Sometimes I see my father drawing. He can draw anywhere and with anything, but above all else he values first-class Chinese ink. He has it sent from Paris. (Where does he get the money?) There is life and death in his drawings, there’s soul in them. You can find God in them. Sometimes father draws without looking at the paper — his hand draws the lines itself, as if it had both eyes and memory.
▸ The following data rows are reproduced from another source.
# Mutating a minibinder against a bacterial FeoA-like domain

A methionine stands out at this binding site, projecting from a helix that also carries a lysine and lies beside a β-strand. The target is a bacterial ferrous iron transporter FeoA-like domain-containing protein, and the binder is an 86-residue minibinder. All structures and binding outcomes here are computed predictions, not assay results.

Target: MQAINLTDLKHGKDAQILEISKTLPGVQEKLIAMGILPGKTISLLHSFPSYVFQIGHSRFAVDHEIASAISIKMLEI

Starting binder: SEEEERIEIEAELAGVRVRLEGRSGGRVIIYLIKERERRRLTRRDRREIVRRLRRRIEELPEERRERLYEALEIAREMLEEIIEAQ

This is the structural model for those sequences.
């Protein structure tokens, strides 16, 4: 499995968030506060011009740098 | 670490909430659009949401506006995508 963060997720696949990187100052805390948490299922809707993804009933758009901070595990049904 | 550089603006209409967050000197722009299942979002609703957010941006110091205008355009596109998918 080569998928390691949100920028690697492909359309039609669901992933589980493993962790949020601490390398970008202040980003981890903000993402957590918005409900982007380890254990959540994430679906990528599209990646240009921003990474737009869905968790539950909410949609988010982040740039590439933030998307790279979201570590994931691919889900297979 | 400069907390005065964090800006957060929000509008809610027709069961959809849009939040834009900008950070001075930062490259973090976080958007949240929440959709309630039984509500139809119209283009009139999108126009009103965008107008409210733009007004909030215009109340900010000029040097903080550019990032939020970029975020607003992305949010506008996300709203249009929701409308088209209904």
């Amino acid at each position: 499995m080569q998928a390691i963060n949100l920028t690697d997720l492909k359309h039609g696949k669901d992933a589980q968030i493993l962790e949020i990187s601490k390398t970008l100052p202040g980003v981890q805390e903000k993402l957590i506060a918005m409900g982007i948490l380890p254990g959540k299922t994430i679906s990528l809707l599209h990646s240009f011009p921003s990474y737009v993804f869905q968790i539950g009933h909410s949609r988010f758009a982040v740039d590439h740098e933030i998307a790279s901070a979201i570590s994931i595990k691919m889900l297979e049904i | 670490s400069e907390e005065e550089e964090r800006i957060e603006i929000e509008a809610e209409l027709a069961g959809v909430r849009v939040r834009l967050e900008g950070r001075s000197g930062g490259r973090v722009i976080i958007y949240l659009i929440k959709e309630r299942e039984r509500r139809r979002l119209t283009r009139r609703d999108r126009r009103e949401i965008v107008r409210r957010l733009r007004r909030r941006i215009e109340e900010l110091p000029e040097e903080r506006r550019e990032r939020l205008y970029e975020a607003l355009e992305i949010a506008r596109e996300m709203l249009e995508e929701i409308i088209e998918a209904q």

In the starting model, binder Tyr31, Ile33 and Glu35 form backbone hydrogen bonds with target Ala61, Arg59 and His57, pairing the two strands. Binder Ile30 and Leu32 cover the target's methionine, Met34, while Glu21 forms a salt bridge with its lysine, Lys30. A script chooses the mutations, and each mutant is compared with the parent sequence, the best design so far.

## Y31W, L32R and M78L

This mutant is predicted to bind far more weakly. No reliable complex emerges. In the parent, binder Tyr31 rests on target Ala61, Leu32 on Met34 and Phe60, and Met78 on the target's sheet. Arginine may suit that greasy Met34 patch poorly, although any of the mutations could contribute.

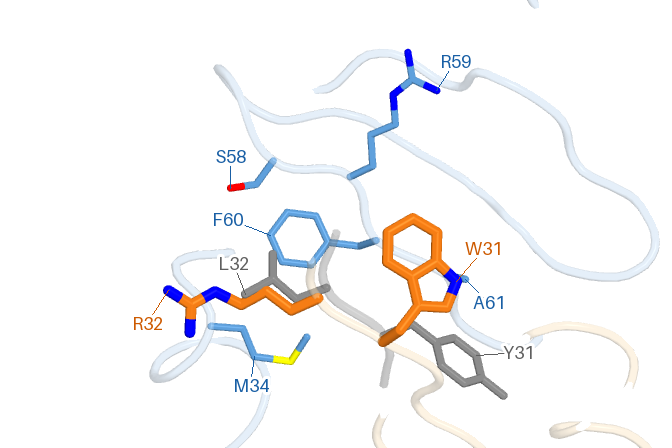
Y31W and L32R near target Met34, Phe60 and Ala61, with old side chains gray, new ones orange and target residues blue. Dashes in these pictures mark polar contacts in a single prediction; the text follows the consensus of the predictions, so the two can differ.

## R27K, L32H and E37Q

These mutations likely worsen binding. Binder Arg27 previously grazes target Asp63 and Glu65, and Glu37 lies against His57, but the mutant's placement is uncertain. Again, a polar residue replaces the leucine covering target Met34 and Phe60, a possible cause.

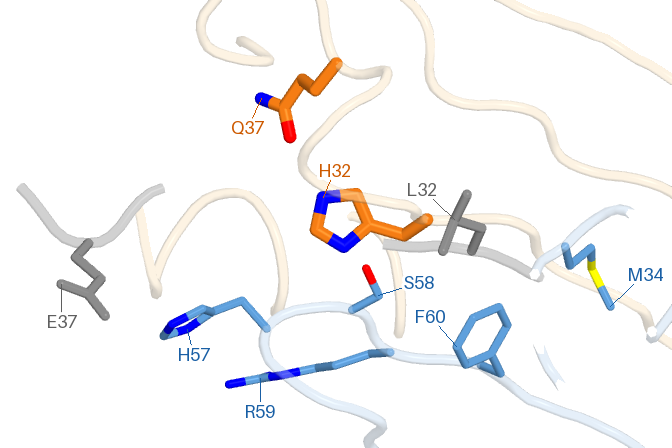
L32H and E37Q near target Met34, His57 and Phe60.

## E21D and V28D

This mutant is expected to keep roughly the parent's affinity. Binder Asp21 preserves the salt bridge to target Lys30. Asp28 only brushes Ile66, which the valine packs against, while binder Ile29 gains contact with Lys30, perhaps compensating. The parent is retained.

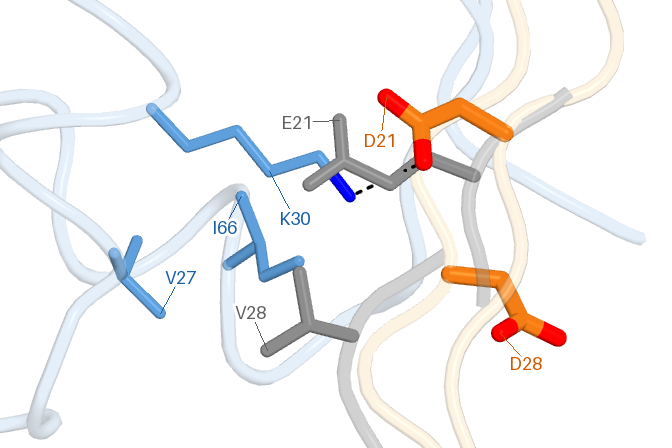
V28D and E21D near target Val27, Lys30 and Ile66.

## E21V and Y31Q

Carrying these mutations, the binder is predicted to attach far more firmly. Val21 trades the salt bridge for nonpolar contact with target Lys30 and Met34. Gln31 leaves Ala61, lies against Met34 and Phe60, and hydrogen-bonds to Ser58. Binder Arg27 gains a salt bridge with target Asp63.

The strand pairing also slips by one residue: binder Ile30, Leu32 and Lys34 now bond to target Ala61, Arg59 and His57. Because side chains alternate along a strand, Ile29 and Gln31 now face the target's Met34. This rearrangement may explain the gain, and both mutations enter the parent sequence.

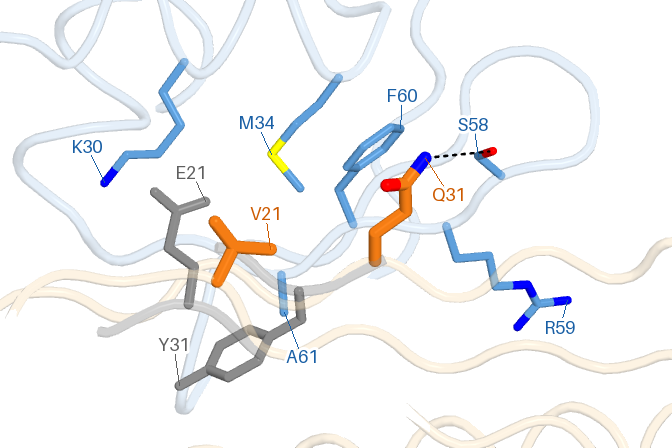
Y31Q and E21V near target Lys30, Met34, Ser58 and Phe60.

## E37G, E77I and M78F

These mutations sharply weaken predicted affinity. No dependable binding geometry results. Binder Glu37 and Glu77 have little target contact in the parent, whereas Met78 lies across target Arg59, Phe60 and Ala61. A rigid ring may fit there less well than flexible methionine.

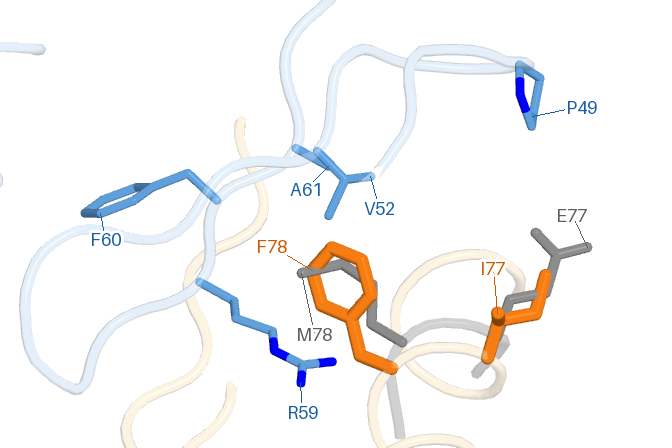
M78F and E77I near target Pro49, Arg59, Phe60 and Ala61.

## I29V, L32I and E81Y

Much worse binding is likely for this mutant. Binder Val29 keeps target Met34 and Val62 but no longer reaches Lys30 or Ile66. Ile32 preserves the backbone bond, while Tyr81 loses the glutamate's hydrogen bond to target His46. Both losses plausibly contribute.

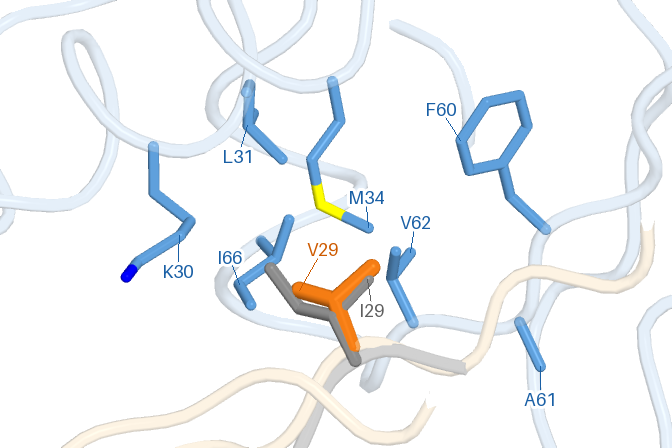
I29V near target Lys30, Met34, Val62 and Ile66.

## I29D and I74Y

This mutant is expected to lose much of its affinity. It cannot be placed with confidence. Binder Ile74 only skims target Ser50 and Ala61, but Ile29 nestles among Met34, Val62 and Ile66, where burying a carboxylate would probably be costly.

All father needs from this world is paper and marks he can write or draw on the greedy surface of paper. And a glass too, into which this or that has been poured. Nothing more. The smell of paper and liquor lingers in his office. Here, the feeling experienced in a gloomy forsaken house, or in a dusty old attic filled with mysterious things, comes over you. Here, everything has died; inside you can only imagine ghosts. It’s the excavated room of an inhabitant of Pompeii. Miraculously extant furniture. Ancient Pompeian books. The smell of thousand-year-old wine. You immediately feel like you’re under thick layers of frozen lava, that the sun and light are far, far away. Here, only the stunning Pompeian drawings provide heat and light. It seems to me they weren’t designed for this world, or for the light of day. My father (his hands?) drew them, so that, blazing up briefly in the real world, they would vanish again for eternity. And when the world tried to take them, father instinctively defended himself. Once some passerby visited his office and saw the drawings. I wasn’t the only one to sense they were drawn by the hand of a genius. Several art buyers immediately flocked into our courtyard (they did resemble shabby birds); one of them moaned wordlessly, another conceived the idea of immediately taking the drawings to Paris. For several days the courtyard resembled a gypsy camp.
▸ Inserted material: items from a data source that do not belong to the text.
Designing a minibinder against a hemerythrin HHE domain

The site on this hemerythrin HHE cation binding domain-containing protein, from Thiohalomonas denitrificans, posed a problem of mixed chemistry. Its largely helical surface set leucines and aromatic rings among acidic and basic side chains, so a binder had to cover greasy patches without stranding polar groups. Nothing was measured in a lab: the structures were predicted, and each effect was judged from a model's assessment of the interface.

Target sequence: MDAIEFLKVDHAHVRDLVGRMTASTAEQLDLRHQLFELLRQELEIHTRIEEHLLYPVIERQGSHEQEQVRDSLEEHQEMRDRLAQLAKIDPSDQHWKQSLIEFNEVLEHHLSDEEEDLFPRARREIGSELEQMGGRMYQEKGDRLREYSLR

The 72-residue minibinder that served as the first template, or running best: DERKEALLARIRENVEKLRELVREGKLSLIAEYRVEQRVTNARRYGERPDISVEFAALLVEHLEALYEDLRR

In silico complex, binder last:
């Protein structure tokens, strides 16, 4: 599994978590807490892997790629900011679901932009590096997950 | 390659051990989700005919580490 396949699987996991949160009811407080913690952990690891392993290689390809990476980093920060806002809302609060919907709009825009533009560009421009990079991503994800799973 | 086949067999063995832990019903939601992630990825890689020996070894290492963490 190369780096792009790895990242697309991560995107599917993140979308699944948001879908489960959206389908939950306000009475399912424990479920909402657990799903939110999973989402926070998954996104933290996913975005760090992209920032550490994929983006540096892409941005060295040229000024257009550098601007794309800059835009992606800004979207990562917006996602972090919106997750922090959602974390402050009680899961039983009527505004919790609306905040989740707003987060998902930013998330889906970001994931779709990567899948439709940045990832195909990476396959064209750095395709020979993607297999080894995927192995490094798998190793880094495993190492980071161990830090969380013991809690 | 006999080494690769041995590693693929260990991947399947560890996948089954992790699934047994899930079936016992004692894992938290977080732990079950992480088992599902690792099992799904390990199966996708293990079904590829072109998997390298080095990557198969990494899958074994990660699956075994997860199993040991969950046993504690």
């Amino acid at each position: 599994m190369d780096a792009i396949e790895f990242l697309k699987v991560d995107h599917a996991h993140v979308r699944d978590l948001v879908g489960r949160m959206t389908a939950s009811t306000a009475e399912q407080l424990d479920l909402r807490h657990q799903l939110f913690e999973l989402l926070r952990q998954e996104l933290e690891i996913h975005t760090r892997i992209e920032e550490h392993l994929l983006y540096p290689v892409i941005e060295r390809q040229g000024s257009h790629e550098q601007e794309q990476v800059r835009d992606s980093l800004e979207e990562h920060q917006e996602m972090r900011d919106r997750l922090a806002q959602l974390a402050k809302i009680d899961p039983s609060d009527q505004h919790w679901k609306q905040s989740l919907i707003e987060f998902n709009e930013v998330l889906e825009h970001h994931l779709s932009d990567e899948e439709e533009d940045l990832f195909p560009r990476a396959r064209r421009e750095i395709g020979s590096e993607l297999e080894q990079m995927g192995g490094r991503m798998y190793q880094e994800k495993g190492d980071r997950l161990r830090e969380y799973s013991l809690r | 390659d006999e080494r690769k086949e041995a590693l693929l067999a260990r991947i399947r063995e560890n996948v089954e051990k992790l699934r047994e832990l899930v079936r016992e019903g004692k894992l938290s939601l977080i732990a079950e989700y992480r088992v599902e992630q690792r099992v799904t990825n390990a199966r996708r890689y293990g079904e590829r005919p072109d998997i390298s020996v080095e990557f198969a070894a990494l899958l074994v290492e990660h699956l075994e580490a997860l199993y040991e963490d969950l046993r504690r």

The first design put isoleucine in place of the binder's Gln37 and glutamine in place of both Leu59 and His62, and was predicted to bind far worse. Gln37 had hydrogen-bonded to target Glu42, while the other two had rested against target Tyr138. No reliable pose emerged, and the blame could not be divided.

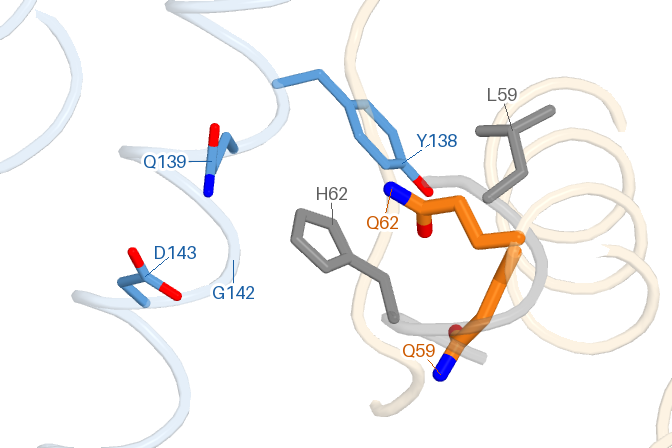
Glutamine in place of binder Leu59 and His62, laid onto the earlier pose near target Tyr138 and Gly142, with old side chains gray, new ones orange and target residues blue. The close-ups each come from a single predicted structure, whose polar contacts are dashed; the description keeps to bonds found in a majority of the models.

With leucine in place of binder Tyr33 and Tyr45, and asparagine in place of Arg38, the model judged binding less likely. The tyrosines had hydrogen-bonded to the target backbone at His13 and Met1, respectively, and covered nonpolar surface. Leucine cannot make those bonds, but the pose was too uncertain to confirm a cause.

Father finally saw his drawings himself. Closed up in his office, he glumly looked through sheet after sheet, talking out loud to himself. He spoke a secret language that was unintelligible to me. Maybe he had thought up one that could describe his drawings.

He built the bonfire at night. The drawings went into the fire only at the very beginning. Then father started carrying his manuscripts, journals, and books into the yard: slowly, seemingly weighing things over calmly, he piled ever more bundles of paper into the fire. Soon clothes, grandfather’s carved chairs and Turkish carpets began falling into the bonfire too. Mother stayed in her bedroom, never taking her eyes from that bonfire of the world, but she didn’t even try to restrain father; she didn’t say anything at all. She waited for father himself to stop — she waited all of her life for him to stop. But father continued burning his world according to a spectral scheme. He’d fling some item into the fire, and leave another identical item unharmed. He chose certain cups, plates, and glasses as sacrifices to the fire. There’s no telling what gods he made offerings to, what demons he wanted to scare off. He finished that ceremony of fire just as calmly as he had started. It lasted for maybe an hour, maybe two, but that dance of fire didn’t stay in the great ALL; it crumbled into bits. I see only individual burning things, my inhumanly calm father, and my mother’s pale face in the window. There are no smells left, and neither the fire’s crackling nor the hubbub of the agitated household can be heard. Everything goes on in complete silence, just from time to time a dry heat wafts onto your face.